African cuisine, as in other continents, differs widely across the continent in their use of spices, herbs and other seasoning including use of hot peppers for amped up heat. Moroccan food utilizes a blend of cardamom, cloves, cinnamon, paprika, coriander, cumin, nutmeg, peppercorn and turmeric (as in Ras el Hanout blend). It results in a well-seasoned meat or poultry dish that is not typically spicy (as in heat).
This dish is the result of wanting to infuse strong, yet enjoyable flavors into an otherwise, bland cut of chicken. I have been kind of staying away from the typical Indian/Sri Lankan curry flavors to try other exciting flavor combinations, and African flavors seemed to resonate with me this time around. After a quick inventory of spices on hand, I settled for a Moroccan inspired dish.

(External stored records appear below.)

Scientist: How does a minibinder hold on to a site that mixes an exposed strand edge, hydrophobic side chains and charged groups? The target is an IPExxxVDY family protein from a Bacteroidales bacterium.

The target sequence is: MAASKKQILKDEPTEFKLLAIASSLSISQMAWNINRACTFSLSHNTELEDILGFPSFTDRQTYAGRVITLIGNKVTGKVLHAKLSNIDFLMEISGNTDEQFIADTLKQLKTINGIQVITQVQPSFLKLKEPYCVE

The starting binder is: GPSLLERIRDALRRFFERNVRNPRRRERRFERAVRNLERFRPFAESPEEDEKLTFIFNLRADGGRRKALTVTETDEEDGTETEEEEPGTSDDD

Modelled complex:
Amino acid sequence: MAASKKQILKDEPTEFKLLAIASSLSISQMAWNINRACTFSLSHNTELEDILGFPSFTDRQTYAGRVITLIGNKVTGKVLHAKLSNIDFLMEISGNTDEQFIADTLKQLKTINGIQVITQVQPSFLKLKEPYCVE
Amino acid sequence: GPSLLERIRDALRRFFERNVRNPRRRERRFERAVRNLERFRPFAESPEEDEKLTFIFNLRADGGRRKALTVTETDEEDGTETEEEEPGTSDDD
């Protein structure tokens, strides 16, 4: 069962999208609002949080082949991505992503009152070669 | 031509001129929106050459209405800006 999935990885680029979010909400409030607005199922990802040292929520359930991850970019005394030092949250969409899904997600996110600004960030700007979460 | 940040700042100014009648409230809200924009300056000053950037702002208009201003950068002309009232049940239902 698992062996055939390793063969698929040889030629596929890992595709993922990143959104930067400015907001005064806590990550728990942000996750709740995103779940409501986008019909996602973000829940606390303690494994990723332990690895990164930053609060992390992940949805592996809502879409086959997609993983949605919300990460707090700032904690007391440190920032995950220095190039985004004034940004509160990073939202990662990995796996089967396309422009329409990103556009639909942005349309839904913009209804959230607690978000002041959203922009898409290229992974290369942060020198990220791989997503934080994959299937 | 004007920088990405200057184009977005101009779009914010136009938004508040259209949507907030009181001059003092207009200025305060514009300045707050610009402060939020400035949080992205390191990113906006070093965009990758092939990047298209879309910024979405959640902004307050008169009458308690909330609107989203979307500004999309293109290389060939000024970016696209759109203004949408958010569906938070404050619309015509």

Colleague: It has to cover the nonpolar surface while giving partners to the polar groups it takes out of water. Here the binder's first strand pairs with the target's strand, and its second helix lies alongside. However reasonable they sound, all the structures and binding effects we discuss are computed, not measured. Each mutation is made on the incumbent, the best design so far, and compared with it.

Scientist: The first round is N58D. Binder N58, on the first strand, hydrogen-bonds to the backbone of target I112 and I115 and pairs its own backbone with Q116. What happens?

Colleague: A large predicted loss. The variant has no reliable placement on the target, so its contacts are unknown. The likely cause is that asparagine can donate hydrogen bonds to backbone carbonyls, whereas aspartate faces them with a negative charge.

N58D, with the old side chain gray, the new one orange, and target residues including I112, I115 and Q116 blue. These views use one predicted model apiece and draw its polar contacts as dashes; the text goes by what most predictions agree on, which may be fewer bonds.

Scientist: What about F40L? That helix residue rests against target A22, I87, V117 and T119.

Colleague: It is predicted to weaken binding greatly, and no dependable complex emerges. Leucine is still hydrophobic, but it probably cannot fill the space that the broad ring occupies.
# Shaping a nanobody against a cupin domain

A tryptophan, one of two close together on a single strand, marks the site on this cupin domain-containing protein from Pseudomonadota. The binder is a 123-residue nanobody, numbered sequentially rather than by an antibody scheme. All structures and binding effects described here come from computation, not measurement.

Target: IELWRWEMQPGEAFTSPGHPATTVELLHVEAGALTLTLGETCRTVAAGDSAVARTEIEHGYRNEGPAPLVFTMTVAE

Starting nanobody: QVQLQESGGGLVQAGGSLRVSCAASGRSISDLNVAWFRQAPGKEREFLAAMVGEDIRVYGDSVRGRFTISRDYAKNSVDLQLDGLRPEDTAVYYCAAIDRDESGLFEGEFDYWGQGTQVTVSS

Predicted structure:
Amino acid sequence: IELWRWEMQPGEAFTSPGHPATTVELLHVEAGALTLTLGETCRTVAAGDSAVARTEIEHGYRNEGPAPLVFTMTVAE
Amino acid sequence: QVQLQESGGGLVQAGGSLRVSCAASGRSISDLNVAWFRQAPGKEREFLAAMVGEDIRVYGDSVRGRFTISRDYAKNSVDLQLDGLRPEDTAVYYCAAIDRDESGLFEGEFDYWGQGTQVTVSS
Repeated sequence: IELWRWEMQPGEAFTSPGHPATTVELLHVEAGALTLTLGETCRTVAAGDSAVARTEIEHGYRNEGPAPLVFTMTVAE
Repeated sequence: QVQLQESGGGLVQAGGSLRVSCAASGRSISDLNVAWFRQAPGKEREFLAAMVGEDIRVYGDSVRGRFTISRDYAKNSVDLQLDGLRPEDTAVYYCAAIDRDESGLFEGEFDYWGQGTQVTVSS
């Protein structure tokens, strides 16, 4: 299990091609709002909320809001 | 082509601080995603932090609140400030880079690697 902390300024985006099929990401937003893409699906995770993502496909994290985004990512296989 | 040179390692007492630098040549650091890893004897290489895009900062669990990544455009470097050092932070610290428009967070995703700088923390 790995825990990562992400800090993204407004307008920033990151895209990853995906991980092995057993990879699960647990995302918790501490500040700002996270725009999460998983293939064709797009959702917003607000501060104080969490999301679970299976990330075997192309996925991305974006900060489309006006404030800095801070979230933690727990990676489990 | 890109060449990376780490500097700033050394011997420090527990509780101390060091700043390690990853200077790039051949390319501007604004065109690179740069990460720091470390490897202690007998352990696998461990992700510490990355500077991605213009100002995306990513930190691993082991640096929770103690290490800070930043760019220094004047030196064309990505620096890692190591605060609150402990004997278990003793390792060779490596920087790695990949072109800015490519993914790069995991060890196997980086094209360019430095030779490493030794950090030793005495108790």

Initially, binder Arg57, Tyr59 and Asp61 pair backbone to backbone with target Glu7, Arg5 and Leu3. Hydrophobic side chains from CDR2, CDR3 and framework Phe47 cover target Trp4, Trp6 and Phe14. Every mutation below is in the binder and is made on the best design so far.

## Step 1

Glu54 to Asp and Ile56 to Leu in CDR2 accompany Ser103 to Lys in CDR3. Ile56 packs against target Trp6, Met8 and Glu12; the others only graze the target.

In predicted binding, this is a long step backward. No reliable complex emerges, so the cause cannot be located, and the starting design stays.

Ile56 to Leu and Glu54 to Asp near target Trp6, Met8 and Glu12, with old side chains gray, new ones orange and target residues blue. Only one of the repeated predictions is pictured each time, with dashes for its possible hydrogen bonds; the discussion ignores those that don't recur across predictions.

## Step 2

Moroccan Spiced Chicken Breasts with Caramelized Plantains
4 small chicken breasts, about 1 ½ pounds total
2 tablespoons coriander seeds
½ teaspoon cumin seeds
2” piece cinnamon
¼ teaspoon black peppercorns
1 tablespoon paprika
½ teaspoon cayenne
½ teaspoon fine sea salt
1 tablespoon canola oil (or nonstick cooking spray)
For sautéed banana:
2 large ripe plantains*
¼ teaspoon ground cinnamon
¼ teaspoon turmeric
¼ teaspoon sea salt
¼ teaspoon cayenne
2 tablespoons butter
2 tablespoons dark brown sugar
Begin by roasting the dry spices. In a small pan, dry roast coriander seeds, cumin seeds, cinnamon stick and peppercorns till they are lightly toasted taking care not to burn them. This should take about 3 minutes under medium low heat.
Using a spice grinder or mortar and pestle, grind the toasted spices to a fine powder consistency. Combine with paprika, salt and cayenne and blend well.

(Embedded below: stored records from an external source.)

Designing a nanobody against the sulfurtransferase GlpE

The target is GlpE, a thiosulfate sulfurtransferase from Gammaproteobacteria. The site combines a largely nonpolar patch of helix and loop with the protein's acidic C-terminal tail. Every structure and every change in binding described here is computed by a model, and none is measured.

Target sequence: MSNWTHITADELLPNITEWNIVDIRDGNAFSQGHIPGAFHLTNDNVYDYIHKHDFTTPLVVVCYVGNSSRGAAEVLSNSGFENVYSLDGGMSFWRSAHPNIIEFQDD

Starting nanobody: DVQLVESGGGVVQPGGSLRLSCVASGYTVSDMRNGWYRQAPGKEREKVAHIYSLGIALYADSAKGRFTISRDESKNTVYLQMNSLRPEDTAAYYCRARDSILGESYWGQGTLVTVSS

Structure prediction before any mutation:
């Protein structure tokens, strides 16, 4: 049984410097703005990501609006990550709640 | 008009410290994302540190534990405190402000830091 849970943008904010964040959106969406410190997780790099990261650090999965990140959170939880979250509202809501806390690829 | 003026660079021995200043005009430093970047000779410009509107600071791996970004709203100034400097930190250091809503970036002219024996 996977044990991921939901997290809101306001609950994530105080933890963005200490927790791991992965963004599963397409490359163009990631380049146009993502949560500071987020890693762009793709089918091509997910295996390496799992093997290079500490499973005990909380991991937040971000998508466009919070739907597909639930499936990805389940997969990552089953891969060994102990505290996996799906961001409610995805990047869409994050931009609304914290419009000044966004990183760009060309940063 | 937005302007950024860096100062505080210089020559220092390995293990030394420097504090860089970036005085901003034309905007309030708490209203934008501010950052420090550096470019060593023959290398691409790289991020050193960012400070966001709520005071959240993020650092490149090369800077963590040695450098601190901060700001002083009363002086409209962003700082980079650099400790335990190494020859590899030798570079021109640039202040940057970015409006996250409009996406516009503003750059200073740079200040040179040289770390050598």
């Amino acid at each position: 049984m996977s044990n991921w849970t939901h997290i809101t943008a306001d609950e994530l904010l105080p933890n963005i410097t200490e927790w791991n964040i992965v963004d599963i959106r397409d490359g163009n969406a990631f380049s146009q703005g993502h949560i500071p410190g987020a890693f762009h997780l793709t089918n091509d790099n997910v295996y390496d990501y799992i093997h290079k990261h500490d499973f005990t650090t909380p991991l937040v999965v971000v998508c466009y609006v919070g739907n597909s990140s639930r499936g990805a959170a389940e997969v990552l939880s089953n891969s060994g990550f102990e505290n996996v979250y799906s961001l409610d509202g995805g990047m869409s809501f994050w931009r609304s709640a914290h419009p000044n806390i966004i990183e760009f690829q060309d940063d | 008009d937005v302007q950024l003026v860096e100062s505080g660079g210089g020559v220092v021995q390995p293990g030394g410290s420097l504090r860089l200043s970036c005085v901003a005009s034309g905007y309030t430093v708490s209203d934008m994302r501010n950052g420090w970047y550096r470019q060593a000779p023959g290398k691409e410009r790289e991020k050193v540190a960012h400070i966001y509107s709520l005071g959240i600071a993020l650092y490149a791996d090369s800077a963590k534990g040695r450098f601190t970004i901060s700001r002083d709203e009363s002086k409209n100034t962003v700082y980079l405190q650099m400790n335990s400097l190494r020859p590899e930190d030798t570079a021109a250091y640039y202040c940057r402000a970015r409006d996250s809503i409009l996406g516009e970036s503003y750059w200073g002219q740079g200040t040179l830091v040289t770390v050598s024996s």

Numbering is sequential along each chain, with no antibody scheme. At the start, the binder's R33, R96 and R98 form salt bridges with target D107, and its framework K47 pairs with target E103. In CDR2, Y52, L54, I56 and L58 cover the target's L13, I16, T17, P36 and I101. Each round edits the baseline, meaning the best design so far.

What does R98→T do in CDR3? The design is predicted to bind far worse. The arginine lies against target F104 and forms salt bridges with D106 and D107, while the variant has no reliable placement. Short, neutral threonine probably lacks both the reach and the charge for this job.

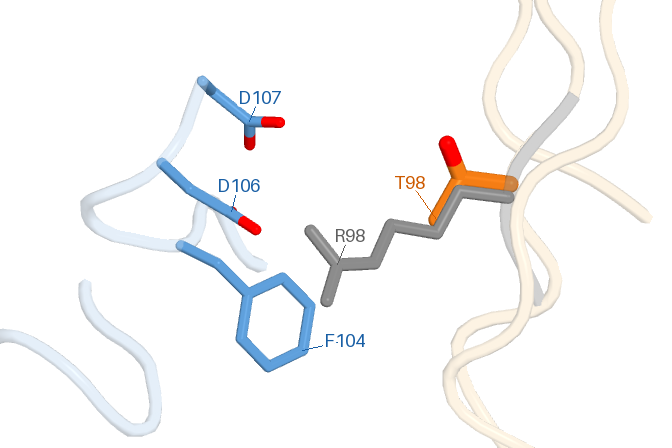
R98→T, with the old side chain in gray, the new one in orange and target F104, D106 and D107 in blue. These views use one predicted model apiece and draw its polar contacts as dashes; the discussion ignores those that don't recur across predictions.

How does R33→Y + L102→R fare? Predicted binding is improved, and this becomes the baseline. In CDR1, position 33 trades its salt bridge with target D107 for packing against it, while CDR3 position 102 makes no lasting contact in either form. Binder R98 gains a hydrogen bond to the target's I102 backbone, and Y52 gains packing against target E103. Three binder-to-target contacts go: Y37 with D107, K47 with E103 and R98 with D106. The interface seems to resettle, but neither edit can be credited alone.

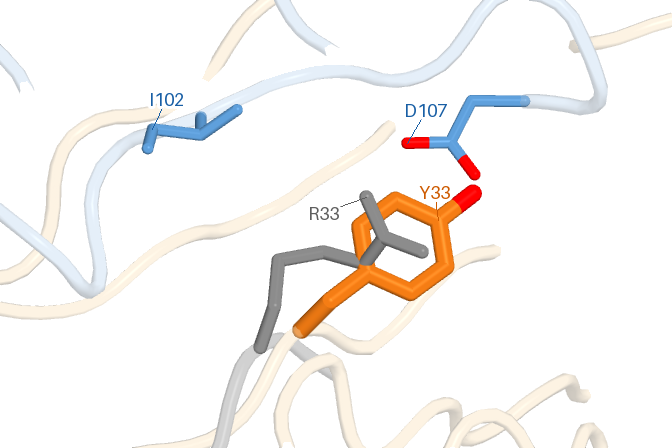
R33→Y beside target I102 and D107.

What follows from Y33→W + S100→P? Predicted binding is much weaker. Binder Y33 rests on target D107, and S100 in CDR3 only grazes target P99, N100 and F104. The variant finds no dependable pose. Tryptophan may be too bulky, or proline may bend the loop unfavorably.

Wash and dry chicken breasts and sprinkle the spice mixture liberally on both sides. Cover and keep aside while you prepare the banana.
Peel the plantains and slice into ¼” slices or bigger.
Melt butter in a large skillet and sauté plantain slices under medium low heat for about 3-5 minutes. Turn them over.
Sprinkle the plantains with cinnamon, salt, turmeric and cayenne and continue cooking for another 5 minutes. Plantains should now look caramelized.
Transfer to a plate and keep covered while you prepare the chicken.
Heat the oil in a large skillet or grill pan. Conversely, spray the pan with cooking spray.
When hot, add the chicken breasts and cook covered for about 4-6 minutes on each side till the meat is cooked through. One way to test is to cut through the breast in the thickest part. Meat should look cooked through and juices should run clear. Another option is to use the meat thermometer.
Serve the chicken with sautéed plantains and a vegetable of your choice (I served mine with carrots and shredded kale, cooked with a little bit of water till both vegetables turned tender).
NOTE about plantains – Plantains will turn yellow and may even have black spots all over when they turn really ripe and sweet. In less ripe form, they have starchy taste and flavor rather than sweet and fruity.